Work instructions
For this exercise, restate every line below word for word and drop the images.

[Source records]
◇ ◇ ◇ ◇

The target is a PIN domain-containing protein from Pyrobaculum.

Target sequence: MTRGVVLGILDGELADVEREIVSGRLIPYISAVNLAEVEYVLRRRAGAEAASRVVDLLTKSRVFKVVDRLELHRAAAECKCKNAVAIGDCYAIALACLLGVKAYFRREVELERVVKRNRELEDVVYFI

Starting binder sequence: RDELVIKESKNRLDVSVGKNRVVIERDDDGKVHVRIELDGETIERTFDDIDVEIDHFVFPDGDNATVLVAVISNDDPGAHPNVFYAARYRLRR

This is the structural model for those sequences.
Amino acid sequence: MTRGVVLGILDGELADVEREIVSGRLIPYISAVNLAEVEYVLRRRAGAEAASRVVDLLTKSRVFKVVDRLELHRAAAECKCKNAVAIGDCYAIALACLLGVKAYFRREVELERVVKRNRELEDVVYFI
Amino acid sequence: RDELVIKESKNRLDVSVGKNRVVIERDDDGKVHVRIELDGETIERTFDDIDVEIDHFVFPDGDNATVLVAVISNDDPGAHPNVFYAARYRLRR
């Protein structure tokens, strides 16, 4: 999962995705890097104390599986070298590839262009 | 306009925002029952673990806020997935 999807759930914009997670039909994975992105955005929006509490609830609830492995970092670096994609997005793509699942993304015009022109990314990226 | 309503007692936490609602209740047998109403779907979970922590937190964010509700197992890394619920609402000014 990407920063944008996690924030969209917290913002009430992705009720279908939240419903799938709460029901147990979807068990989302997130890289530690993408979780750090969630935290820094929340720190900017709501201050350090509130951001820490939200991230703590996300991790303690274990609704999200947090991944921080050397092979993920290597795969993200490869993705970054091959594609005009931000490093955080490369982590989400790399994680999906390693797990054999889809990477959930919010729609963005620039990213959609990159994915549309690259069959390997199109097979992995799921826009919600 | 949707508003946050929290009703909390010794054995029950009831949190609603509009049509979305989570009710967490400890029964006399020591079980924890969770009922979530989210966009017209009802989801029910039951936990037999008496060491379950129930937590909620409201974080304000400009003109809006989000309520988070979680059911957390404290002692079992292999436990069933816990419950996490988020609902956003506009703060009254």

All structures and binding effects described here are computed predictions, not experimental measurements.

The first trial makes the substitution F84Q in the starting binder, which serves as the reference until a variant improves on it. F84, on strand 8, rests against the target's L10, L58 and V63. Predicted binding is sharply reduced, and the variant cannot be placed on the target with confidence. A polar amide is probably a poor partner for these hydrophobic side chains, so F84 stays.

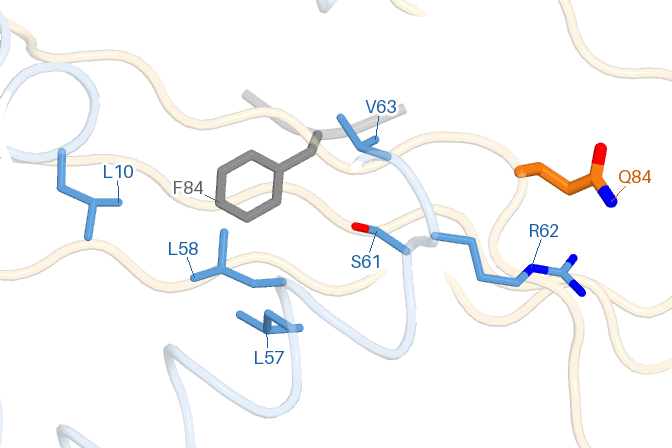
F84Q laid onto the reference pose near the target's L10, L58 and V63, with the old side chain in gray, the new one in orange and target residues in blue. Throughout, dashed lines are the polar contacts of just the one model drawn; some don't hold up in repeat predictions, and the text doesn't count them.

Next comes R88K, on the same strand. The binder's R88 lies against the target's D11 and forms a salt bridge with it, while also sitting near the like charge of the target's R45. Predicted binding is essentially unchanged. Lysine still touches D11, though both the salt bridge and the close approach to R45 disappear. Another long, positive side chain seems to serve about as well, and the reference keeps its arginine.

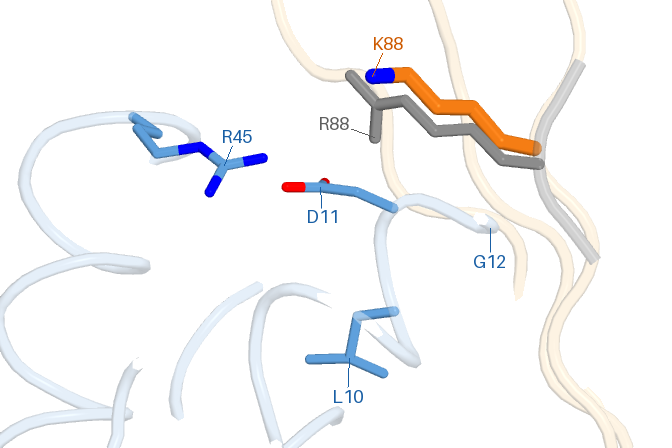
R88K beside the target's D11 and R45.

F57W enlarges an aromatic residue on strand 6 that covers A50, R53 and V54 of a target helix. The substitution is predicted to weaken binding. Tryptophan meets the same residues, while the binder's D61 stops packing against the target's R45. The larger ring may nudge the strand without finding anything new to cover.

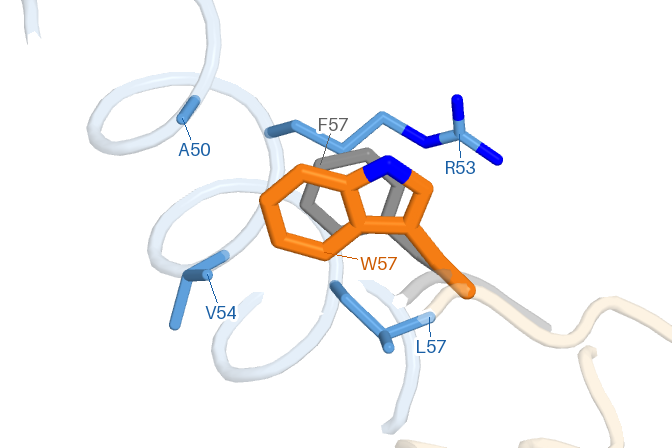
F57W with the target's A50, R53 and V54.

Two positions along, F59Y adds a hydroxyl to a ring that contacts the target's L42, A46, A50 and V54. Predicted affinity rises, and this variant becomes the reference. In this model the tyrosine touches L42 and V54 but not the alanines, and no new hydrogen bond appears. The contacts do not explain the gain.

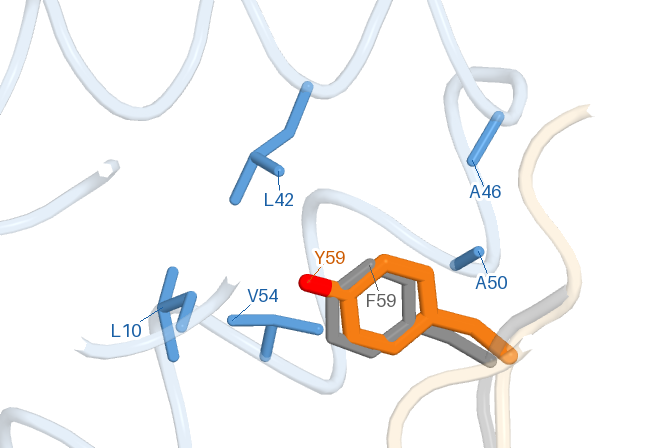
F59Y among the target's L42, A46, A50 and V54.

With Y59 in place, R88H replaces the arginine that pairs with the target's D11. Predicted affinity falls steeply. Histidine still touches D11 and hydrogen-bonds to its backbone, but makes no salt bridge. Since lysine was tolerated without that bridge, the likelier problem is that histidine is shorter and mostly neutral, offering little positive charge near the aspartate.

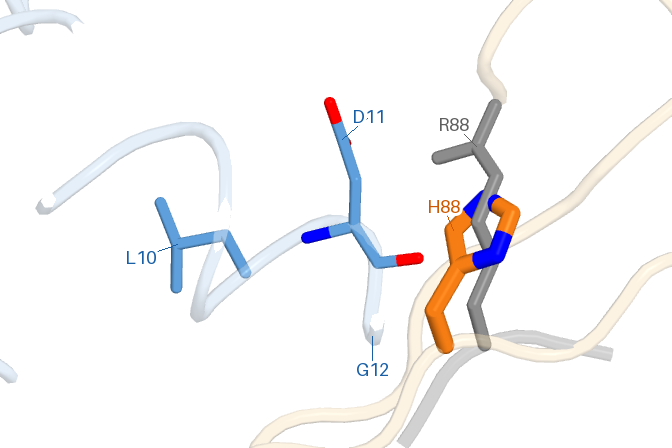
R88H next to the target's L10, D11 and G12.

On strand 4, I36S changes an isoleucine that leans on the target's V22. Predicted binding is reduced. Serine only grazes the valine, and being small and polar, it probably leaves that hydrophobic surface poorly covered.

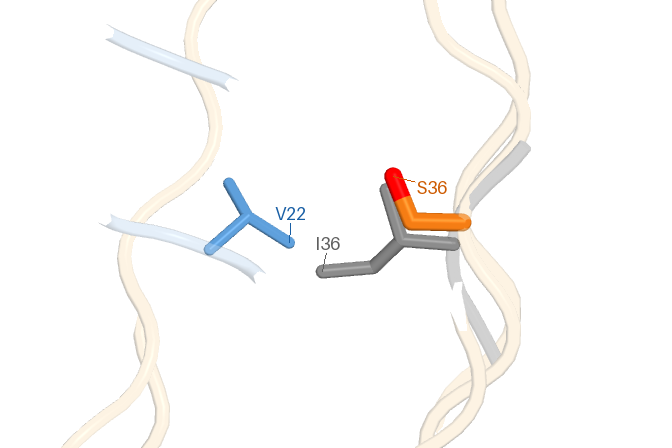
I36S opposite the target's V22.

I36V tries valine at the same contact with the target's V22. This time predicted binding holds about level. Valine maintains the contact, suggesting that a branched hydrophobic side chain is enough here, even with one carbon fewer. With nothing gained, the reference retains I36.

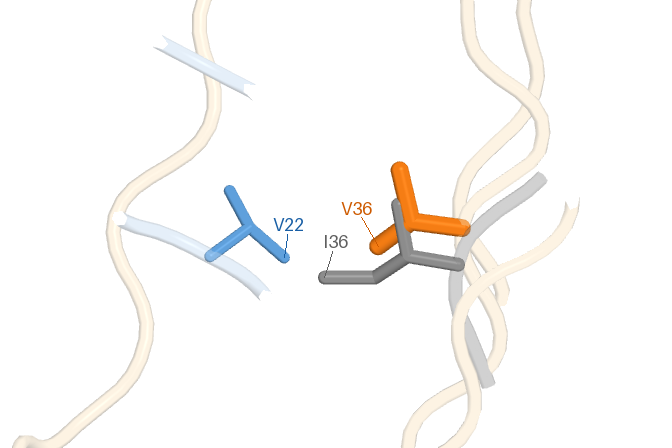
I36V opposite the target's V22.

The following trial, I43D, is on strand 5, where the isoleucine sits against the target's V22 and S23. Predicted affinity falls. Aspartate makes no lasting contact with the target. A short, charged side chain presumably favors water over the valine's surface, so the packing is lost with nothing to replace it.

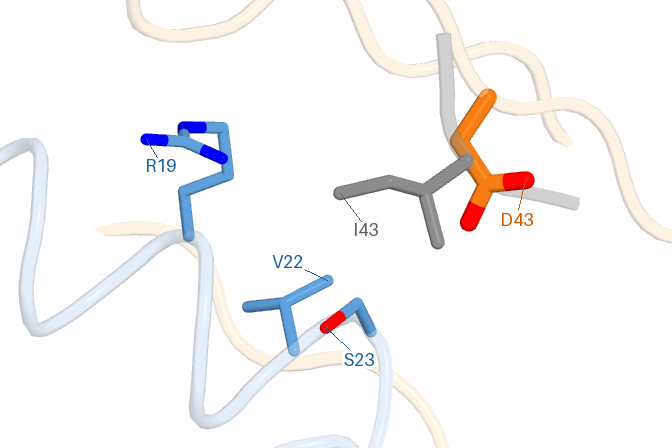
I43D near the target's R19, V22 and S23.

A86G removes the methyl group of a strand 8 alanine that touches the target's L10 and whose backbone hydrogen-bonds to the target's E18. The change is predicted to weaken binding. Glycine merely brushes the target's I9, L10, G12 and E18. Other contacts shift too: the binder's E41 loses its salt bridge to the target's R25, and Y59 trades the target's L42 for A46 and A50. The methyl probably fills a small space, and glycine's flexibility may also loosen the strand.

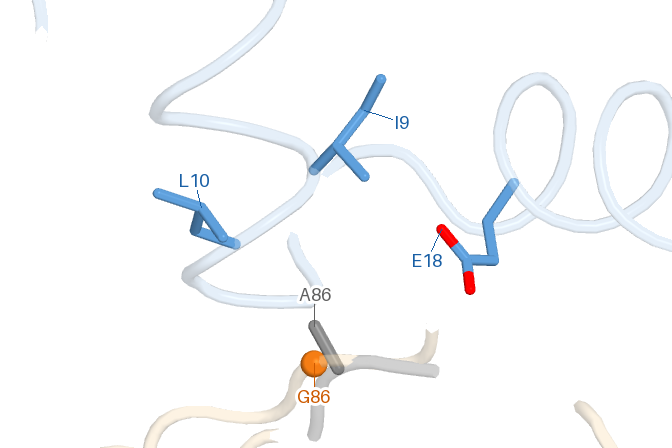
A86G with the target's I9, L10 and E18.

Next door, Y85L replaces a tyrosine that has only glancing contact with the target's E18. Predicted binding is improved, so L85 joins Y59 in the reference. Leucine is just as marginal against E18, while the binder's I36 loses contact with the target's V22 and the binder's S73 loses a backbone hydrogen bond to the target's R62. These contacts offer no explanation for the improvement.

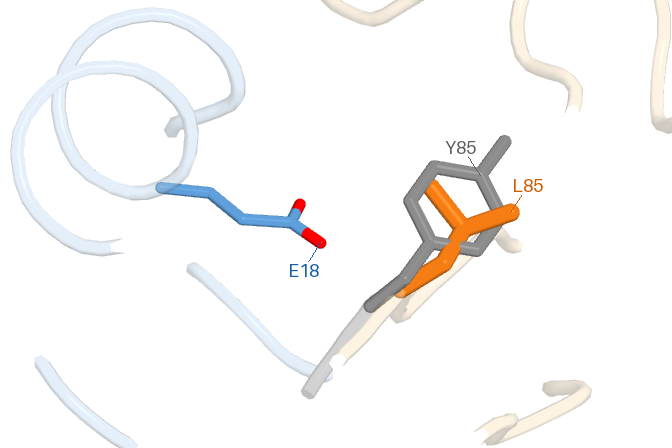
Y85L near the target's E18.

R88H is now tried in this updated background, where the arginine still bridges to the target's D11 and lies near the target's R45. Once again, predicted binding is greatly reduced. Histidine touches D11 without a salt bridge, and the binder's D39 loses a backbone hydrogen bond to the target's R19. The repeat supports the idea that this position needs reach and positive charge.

◇ ◇ ◇ ◇

Your solution
The target is a PIN domain-containing protein from Pyrobaculum.

Target sequence: MTRGVVLGILDGELADVEREIVSGRLIPYISAVNLAEVEYVLRRRAGAEAASRVVDLLTKSRVFKVVDRLELHRAAAECKCKNAVAIGDCYAIALACLLGVKAYFRREVELERVVKRNRELEDVVYFI

Starting binder sequence: RDELVIKESKNRLDVSVGKNRVVIERDDDGKVHVRIELDGETIERTFDDIDVEIDHFVFPDGDNATVLVAVISNDDPGAHPNVFYAARYRLRR

This is the structural model for those sequences.
Amino acid sequence: MTRGVVLGILDGELADVEREIVSGRLIPYISAVNLAEVEYVLRRRAGAEAASRVVDLLTKSRVFKVVDRLELHRAAAECKCKNAVAIGDCYAIALACLLGVKAYFRREVELERVVKRNRELEDVVYFI
Amino acid sequence: RDELVIKESKNRLDVSVGKNRVVIERDDDGKVHVRIELDGETIERTFDDIDVEIDHFVFPDGDNATVLVAVISNDDPGAHPNVFYAARYRLRR
């Protein structure tokens, strides 16, 4: 999962995705890097104390599986070298590839262009 | 306009925002029952673990806020997935 999807759930914009997670039909994975992105955005929006509490609830609830492995970092670096994609997005793509699942993304015009022109990314990226 | 309503007692936490609602209740047998109403779907979970922590937190964010509700197992890394619920609402000014 990407920063944008996690924030969209917290913002009430992705009720279908939240419903799938709460029901147990979807068990989302997130890289530690993408979780750090969630935290820094929340720190900017709501201050350090509130951001820490939200991230703590996300991790303690274990609704999200947090991944921080050397092979993920290597795969993200490869993705970054091959594609005009931000490093955080490369982590989400790399994680999906390693797990054999889809990477959930919010729609963005620039990213959609990159994915549309690259069959390997199109097979992995799921826009919600 | 949707508003946050929290009703909390010794054995029950009831949190609603509009049509979305989570009710967490400890029964006399020591079980924890969770009922979530989210966009017209009802989801029910039951936990037999008496060491379950129930937590909620409201974080304000400009003109809006989000309520988070979680059911957390404290002692079992292999436990069933816990419950996490988020609902956003506009703060009254």

All structures and binding effects described here are computed predictions, not experimental measurements.

The first trial makes the substitution F84Q in the starting binder, which serves as the reference until a variant improves on it. F84, on strand 8, rests against the target's L10, L58 and V63. Predicted binding is sharply reduced, and the variant cannot be placed on the target with confidence. A polar amide is probably a poor partner for these hydrophobic side chains, so F84 stays.

F84Q laid onto the reference pose near the target's L10, L58 and V63, with the old side chain in gray, the new one in orange and target residues in blue. Throughout, dashed lines are the polar contacts of just the one model drawn; some don't hold up in repeat predictions, and the text doesn't count them.

Next comes R88K, on the same strand. The binder's R88 lies against the target's D11 and forms a salt bridge with it, while also sitting near the like charge of the target's R45. Predicted binding is essentially unchanged. Lysine still touches D11, though both the salt bridge and the close approach to R45 disappear. Another long, positive side chain seems to serve about as well, and the reference keeps its arginine.

R88K beside the target's D11 and R45.

F57W enlarges an aromatic residue on strand 6 that covers A50, R53 and V54 of a target helix. The substitution is predicted to weaken binding. Tryptophan meets the same residues, while the binder's D61 stops packing against the target's R45. The larger ring may nudge the strand without finding anything new to cover.

F57W with the target's A50, R53 and V54.

Two positions along, F59Y adds a hydroxyl to a ring that contacts the target's L42, A46, A50 and V54. Predicted affinity rises, and this variant becomes the reference. In this model the tyrosine touches L42 and V54 but not the alanines, and no new hydrogen bond appears. The contacts do not explain the gain.

F59Y among the target's L42, A46, A50 and V54.

With Y59 in place, R88H replaces the arginine that pairs with the target's D11. Predicted affinity falls steeply. Histidine still touches D11 and hydrogen-bonds to its backbone, but makes no salt bridge. Since lysine was tolerated without that bridge, the likelier problem is that histidine is shorter and mostly neutral, offering little positive charge near the aspartate.

R88H next to the target's L10, D11 and G12.

On strand 4, I36S changes an isoleucine that leans on the target's V22. Predicted binding is reduced. Serine only grazes the valine, and being small and polar, it probably leaves that hydrophobic surface poorly covered.

I36S opposite the target's V22.

I36V tries valine at the same contact with the target's V22. This time predicted binding holds about level. Valine maintains the contact, suggesting that a branched hydrophobic side chain is enough here, even with one carbon fewer. With nothing gained, the reference retains I36.

I36V opposite the target's V22.

The following trial, I43D, is on strand 5, where the isoleucine sits against the target's V22 and S23. Predicted affinity falls. Aspartate makes no lasting contact with the target. A short, charged side chain presumably favors water over the valine's surface, so the packing is lost with nothing to replace it.

I43D near the target's R19, V22 and S23.

A86G removes the methyl group of a strand 8 alanine that touches the target's L10 and whose backbone hydrogen-bonds to the target's E18. The change is predicted to weaken binding. Glycine merely brushes the target's I9, L10, G12 and E18. Other contacts shift too: the binder's E41 loses its salt bridge to the target's R25, and Y59 trades the target's L42 for A46 and A50. The methyl probably fills a small space, and glycine's flexibility may also loosen the strand.

A86G with the target's I9, L10 and E18.

Next door, Y85L replaces a tyrosine that has only glancing contact with the target's E18. Predicted binding is improved, so L85 joins Y59 in the reference. Leucine is just as marginal against E18, while the binder's I36 loses contact with the target's V22 and the binder's S73 loses a backbone hydrogen bond to the target's R62. These contacts offer no explanation for the improvement.

Y85L near the target's E18.

R88H is now tried in this updated background, where the arginine still bridges to the target's D11 and lies near the target's R45. Once again, predicted binding is greatly reduced. Histidine touches D11 without a salt bridge, and the binder's D39 loses a backbone hydrogen bond to the target's R19. The repeat supports the idea that this position needs reach and positive charge.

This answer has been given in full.